Ciertos vecinos jamás resolverán sus litigios. Hay casos extremos como el de las Coreas que oficialmente no han firmado la paz, el de Armenia y Azerbaiyán por la jurisdicción sobre la región de Nagorno Karavakh, el de Serbia y Bosnia Herzegovina por tan reciente conflicto étnico-religioso o el de Alemania y Holanda por heridas de guerra que no terminan de sanar.
El ejemplo de Uruguay y Argentina, sin embargo, es distinto: sus pleitos territoriales quedan lejos y la discusión suele centrarse más en la posesión de Carlos Gardel y en temas futboleros.
Mientras este miércoles veía brincar a la cancha a los dos equipos, recordaba que en torno a dos ríos se jugó el mejor futbol de la primera mitad del siglo XX: en Europa, cerca del caudal del Danubio, brillaron las selecciones de Austria, Hungría y la extinta Checoslovaquia; en América, bañados por el ancho río de la Plata, Uruguay y Argentina enseñaban al mundo lo que es tratar el balón con verdadera dulzura.

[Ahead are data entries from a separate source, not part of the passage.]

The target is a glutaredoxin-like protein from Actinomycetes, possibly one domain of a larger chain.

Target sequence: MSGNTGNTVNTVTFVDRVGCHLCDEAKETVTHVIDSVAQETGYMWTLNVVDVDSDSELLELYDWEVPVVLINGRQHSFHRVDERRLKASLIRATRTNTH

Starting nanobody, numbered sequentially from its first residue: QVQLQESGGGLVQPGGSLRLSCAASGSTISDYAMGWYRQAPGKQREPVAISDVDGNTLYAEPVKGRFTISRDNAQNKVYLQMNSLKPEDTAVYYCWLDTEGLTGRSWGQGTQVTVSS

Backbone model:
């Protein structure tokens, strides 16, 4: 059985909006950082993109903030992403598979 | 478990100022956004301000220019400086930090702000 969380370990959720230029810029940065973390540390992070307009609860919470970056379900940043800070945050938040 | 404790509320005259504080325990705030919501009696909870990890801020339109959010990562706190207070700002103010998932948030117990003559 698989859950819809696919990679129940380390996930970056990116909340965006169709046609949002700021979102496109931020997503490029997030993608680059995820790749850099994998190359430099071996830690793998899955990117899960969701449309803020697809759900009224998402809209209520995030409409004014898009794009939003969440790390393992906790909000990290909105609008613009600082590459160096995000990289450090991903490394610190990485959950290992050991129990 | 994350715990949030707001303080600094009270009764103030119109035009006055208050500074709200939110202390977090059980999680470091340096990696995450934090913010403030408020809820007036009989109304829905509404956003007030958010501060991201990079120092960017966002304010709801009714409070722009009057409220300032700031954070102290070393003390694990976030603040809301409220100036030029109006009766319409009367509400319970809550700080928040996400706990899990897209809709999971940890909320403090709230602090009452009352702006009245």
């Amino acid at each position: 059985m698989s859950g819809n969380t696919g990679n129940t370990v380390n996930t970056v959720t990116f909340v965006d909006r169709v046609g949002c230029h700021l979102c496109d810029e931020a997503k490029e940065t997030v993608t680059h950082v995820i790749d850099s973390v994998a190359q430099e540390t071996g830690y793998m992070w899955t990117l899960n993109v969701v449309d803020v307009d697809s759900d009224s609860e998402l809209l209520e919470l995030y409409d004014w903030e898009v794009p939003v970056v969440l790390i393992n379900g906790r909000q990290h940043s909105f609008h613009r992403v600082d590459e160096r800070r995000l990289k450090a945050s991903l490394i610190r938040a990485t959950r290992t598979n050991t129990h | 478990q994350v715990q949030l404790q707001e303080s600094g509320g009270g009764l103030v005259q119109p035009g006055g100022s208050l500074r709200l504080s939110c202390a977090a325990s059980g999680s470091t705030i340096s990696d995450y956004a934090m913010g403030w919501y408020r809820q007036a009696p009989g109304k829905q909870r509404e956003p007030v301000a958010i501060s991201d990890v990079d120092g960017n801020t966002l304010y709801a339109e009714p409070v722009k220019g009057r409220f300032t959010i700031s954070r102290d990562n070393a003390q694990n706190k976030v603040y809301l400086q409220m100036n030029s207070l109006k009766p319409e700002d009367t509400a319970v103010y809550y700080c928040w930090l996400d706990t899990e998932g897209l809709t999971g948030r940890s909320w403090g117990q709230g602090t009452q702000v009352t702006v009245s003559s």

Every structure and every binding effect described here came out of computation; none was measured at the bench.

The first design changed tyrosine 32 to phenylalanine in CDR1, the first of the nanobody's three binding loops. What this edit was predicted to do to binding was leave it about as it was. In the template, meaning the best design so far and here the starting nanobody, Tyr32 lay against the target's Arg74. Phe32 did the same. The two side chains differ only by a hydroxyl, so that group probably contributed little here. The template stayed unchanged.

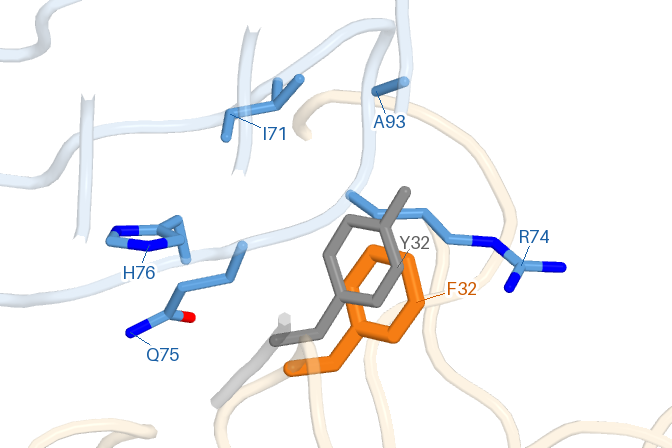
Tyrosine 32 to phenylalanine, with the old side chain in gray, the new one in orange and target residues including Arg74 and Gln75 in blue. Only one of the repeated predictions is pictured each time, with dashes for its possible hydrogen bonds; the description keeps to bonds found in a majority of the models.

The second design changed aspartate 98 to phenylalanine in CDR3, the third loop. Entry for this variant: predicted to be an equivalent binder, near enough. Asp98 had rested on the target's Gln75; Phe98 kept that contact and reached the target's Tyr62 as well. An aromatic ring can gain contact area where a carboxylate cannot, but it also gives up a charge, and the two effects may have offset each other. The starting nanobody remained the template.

Sonaban los himnos nacionales en el estadio Centenario de Montevideo y me remitía a un lejanísimo partido del que perduran borrosas imágenes de cine. Fue la primera final de Copa del Mundo, la de 1930 jugada en ese mismo Centenario, en la que Uruguay derrotó a Argentina: el país chico, la provincia escindida del territorio argentino, la nación más cercana culturalmente a Buenos Aires, era precisamente la que despojaba a los argentinos del título mundial.
En ese partido se peleó por todo; inclusive, sobre si se jugaría con el balón de los locales o con el de los visitantes; al final, se acordó utilizar la pelota argentina en el primer tiempo (y los albicelestes se fueron al descanso ganando 2-1) y la de los charrúas en el segundo (los celestes voltearon el marcador a 4-2).
Desde entonces, uruguayos y argentinos desarrollaron desde la más preciosa técnica, hasta aquello conocido como el “cancherismo”, es decir, la habilidad para ganar con vías alternas a los goles.
Lo mismo existieron artistas como Maradona en Argentina o Francescoli en Uruguay, que jugadores malencarados cuyo valor principal era ejercer, como se dice a menudo en Sudamérica, de caudillos, de amedrentadores, de represores del talento rival.
Luego Uruguay se quedó en la historia; la otrora “garra” fue confundida con “guerra”, la entrega con patadas, y poco a poco nos fuimos acostumbrando a que los charrúas dejaran de asistir a Mundiales.
En lo que estaba llamado a ser el partido del año, el de este miércoles en Montevideo, la Argentina menos funcional en muchas décadas consiguió derrotar por primera vez a Uruguay en el estadio Centenario en partido oficial.
Futbol hubo poco y el cálculo abundó; las miradas pronto se desviaron a lo que no pudo hacer el tercero en discordia, Ecuador, que perdía con Chile y dejaba vía abierta a los supuestos rivales acérrimos del Río de la Plata.
¿Rivalidad? ¿Enemistad? ¿Necesidad de existir a costa del otro? No en Montevideo; así como en las eliminatorias rumbo al Mundial 2002 la ya clasificada Argentina no apretó al urgido equipo uruguayo, hoy nadie apretó a nadie.
El Río de la Plata, célebre por la pasión futbolera de sus dos lados, fue un río de conveniencias e intercambios.
Tanto, que quizá alguien admitirá mañana que Gardel sí nació en Tacuarembó y mucho tuvo de uruguayo.
– Alberto Lati
Corresponsal que intenta usar el deporte como metáfora para explicarse temas más complejos.